** REQUIRED ACTION **
Filter the entries for the word "loop". Copy each line in which it occurs.

** RAW DATA **
○ ○ ○ ○ ○

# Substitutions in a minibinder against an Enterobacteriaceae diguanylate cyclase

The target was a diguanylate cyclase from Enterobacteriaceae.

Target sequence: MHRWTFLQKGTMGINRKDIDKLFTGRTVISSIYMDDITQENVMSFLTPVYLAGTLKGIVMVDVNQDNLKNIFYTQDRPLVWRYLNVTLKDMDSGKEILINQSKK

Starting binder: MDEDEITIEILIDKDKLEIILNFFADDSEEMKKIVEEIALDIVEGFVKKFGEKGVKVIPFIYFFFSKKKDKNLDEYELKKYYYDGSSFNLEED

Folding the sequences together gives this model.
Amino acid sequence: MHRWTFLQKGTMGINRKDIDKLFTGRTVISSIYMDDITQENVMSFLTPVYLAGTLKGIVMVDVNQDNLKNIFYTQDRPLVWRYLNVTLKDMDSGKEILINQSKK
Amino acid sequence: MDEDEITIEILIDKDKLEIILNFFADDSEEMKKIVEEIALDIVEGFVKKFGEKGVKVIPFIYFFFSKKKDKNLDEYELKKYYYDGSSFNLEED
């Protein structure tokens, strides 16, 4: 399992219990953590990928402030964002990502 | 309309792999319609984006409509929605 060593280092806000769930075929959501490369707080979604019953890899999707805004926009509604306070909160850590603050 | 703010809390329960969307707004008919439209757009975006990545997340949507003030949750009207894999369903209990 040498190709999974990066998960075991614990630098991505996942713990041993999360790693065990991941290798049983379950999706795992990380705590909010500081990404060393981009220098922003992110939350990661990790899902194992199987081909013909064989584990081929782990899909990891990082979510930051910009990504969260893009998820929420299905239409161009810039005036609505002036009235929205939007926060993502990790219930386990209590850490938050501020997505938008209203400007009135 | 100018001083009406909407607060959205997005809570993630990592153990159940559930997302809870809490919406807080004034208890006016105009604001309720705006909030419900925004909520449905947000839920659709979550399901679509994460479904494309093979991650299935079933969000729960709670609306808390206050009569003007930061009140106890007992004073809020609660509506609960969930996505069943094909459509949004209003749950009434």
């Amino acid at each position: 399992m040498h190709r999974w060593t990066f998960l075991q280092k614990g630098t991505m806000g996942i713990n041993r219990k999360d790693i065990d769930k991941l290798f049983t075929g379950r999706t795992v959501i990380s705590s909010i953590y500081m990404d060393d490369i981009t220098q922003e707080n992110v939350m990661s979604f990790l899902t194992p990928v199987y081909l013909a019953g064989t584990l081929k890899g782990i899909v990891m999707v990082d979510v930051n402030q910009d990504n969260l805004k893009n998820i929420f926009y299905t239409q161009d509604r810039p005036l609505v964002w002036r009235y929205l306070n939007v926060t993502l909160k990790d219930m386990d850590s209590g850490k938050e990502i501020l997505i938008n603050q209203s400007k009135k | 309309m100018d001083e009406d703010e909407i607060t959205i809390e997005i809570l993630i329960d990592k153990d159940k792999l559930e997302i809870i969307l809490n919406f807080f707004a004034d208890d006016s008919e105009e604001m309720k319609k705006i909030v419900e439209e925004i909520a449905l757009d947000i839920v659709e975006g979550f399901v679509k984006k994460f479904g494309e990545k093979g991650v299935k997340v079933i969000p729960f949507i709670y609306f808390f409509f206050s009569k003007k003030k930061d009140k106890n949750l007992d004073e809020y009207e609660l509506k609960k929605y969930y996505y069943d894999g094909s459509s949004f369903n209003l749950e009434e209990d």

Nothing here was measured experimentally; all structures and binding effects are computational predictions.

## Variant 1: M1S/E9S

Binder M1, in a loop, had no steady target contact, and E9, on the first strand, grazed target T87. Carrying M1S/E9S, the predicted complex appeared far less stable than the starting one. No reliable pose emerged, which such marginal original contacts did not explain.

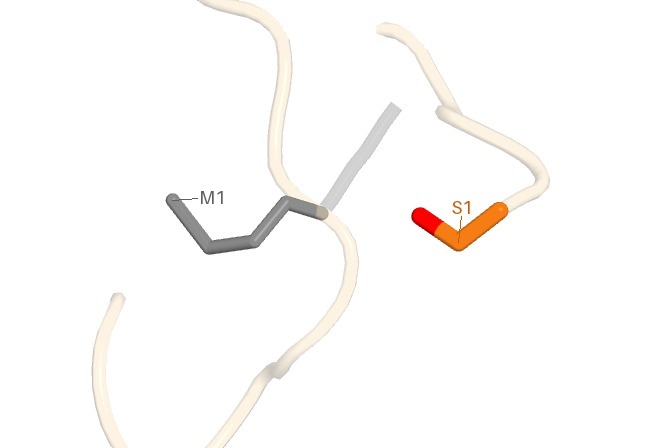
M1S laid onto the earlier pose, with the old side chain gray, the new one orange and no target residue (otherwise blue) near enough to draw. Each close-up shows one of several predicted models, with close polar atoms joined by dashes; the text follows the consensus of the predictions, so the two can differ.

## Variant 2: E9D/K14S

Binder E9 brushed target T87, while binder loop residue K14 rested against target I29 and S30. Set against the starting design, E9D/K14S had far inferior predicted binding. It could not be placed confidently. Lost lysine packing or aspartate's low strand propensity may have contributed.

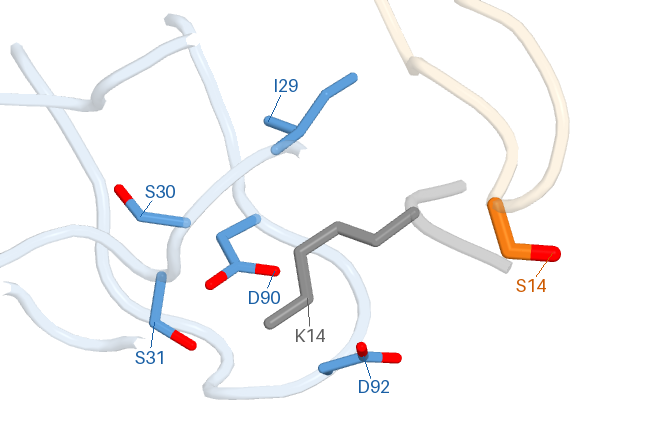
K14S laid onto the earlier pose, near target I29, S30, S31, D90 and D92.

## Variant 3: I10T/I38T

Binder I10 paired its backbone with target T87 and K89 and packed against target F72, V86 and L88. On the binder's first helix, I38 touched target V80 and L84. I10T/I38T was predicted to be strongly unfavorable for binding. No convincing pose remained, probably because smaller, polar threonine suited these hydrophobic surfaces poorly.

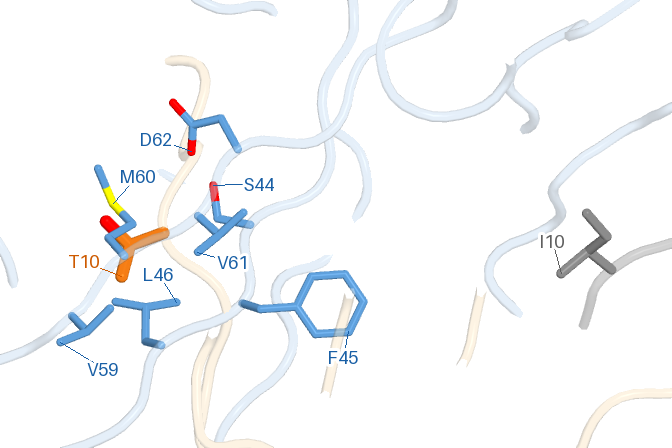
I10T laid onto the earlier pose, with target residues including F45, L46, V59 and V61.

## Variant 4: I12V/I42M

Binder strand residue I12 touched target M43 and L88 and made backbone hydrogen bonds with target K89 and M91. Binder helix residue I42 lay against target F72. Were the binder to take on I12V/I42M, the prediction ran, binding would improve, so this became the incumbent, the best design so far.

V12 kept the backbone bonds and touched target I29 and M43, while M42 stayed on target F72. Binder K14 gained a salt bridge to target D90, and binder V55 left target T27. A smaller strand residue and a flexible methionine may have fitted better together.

○ ○ ○ ○ ○

** REPLY TO THE EXERCISE **
Binder M1, in a loop, had no steady target contact, and E9, on the first strand, grazed target T87. Carrying M1S/E9S, the predicted complex appeared far less stable than the starting one. No reliable pose emerged, which such marginal original contacts did not explain.
Binder E9 brushed target T87, while binder loop residue K14 rested against target I29 and S30. Set against the starting design, E9D/K14S had far inferior predicted binding. It could not be placed confidently. Lost lysine packing or aspartate's low strand propensity may have contributed.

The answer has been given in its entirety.